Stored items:
^^^^

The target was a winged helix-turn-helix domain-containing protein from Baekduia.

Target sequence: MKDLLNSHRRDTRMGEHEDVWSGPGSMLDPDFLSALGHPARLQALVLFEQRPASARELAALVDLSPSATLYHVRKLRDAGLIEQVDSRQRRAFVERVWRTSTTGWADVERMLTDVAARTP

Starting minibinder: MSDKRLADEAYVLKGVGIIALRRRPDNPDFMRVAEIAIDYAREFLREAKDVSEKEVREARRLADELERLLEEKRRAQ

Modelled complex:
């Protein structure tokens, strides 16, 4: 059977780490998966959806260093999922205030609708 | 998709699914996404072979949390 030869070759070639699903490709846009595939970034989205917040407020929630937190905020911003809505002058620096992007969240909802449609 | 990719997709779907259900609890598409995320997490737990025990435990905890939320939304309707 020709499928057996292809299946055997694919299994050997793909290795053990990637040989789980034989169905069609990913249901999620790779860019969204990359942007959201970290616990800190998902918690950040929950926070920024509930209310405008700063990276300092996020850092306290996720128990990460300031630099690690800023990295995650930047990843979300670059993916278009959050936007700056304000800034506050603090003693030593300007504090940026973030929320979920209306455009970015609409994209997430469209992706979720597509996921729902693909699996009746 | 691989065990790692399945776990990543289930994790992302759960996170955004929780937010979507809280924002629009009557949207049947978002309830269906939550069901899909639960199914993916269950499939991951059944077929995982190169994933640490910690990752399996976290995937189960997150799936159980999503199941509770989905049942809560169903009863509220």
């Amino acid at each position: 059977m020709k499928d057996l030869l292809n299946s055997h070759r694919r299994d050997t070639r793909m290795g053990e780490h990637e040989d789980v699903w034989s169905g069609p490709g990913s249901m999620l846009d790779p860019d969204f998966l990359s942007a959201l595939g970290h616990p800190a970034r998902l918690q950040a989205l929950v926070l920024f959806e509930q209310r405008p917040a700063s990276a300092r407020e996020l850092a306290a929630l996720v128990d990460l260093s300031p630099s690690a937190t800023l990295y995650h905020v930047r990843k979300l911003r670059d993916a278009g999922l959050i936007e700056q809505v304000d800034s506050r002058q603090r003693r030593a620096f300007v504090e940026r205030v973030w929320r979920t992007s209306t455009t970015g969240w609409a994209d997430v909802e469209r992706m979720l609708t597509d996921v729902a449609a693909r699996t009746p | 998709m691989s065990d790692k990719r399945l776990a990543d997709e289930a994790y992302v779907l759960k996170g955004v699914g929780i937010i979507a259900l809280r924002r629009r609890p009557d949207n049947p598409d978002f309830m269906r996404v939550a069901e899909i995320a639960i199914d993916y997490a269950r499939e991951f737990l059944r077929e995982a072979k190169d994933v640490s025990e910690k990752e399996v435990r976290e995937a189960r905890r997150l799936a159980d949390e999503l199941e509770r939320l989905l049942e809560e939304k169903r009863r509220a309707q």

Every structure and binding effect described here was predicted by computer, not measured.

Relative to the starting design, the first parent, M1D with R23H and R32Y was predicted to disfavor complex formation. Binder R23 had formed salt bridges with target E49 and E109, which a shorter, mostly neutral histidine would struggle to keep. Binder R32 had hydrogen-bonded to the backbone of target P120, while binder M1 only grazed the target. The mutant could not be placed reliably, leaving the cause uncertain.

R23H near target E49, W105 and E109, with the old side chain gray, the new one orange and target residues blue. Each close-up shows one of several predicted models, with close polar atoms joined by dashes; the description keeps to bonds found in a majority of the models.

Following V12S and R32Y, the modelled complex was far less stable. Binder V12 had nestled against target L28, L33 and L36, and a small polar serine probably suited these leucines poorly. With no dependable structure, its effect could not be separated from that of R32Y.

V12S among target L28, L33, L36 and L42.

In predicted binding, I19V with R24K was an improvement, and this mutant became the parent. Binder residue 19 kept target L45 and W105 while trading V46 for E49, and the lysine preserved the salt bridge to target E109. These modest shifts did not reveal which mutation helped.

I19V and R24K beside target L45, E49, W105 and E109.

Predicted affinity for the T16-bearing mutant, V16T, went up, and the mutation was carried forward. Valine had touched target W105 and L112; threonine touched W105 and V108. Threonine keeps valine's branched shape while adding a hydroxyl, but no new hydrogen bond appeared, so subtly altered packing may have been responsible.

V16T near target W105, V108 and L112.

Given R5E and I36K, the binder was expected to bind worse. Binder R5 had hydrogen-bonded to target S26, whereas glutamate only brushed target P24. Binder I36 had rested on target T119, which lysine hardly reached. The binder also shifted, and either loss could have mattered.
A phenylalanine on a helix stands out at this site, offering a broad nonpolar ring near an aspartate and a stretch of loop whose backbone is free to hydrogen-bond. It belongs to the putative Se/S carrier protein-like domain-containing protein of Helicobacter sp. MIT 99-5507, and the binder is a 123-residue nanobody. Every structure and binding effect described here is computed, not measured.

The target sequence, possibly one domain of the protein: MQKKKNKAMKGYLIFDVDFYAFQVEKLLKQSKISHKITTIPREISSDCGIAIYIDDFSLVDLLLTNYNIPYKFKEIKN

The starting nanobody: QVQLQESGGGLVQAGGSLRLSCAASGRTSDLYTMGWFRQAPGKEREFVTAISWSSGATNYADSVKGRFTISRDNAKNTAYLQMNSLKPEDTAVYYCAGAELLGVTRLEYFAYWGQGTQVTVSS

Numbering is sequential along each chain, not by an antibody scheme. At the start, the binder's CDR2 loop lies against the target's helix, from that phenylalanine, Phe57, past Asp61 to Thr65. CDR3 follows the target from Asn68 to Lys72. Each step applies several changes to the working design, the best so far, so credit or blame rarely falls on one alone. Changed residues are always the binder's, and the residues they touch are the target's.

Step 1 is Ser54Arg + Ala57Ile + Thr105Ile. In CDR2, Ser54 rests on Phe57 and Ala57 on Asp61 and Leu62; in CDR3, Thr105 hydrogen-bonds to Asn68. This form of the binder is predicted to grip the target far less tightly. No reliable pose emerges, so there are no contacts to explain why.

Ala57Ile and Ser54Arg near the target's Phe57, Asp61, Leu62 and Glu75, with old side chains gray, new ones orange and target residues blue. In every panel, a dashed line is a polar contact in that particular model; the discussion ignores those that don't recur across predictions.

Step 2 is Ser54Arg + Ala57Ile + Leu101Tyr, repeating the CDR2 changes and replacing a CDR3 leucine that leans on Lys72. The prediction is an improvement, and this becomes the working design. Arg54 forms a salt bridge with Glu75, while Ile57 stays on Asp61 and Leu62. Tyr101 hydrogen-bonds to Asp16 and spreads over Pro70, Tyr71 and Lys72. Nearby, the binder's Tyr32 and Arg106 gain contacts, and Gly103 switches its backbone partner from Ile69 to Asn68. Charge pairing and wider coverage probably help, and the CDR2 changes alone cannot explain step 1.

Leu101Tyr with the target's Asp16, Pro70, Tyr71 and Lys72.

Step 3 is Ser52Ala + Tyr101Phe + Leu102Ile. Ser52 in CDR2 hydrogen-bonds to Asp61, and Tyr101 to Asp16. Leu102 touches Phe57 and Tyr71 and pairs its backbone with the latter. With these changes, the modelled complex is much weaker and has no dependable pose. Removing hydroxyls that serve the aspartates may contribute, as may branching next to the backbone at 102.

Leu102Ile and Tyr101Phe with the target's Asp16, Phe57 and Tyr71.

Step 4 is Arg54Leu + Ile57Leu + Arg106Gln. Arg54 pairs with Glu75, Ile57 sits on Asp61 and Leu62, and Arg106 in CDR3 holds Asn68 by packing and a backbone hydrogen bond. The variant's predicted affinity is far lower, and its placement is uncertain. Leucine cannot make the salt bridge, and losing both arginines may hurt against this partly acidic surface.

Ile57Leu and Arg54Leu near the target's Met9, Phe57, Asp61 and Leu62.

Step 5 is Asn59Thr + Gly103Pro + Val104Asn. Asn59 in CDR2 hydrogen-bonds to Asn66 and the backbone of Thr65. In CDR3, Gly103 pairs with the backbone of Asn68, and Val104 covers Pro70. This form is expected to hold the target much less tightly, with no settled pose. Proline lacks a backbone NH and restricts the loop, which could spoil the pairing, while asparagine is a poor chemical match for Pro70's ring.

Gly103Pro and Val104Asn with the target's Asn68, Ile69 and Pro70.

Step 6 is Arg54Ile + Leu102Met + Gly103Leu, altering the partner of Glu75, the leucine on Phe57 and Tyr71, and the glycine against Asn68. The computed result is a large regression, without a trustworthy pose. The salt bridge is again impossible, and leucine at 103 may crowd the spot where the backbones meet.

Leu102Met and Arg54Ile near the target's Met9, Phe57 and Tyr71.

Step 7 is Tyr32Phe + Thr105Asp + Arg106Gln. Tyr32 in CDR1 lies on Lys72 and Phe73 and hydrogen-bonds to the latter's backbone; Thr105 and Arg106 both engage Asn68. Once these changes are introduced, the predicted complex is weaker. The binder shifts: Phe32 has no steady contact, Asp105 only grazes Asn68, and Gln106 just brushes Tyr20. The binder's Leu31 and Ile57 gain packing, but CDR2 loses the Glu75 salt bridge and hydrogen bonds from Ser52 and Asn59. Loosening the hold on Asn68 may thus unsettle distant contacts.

^^^^

WHAT YOU WILL DO: Lines above that have "affinity": copy each of them.

YOUR SOLUTION:
Predicted affinity for the T16-bearing mutant, V16T, went up, and the mutation was carried forward. Valine had touched target W105 and L112; threonine touched W105 and V108. Threonine keeps valine's branched shape while adding a hydroxyl, but no new hydrogen bond appeared, so subtly altered packing may have been responsible.
Step 4 is Arg54Leu + Ile57Leu + Arg106Gln. Arg54 pairs with Glu75, Ile57 sits on Asp61 and Leu62, and Arg106 in CDR3 holds Asn68 by packing and a backbone hydrogen bond. The variant's predicted affinity is far lower, and its placement is uncertain. Leucine cannot make the salt bridge, and losing both arginines may hurt against this partly acidic surface.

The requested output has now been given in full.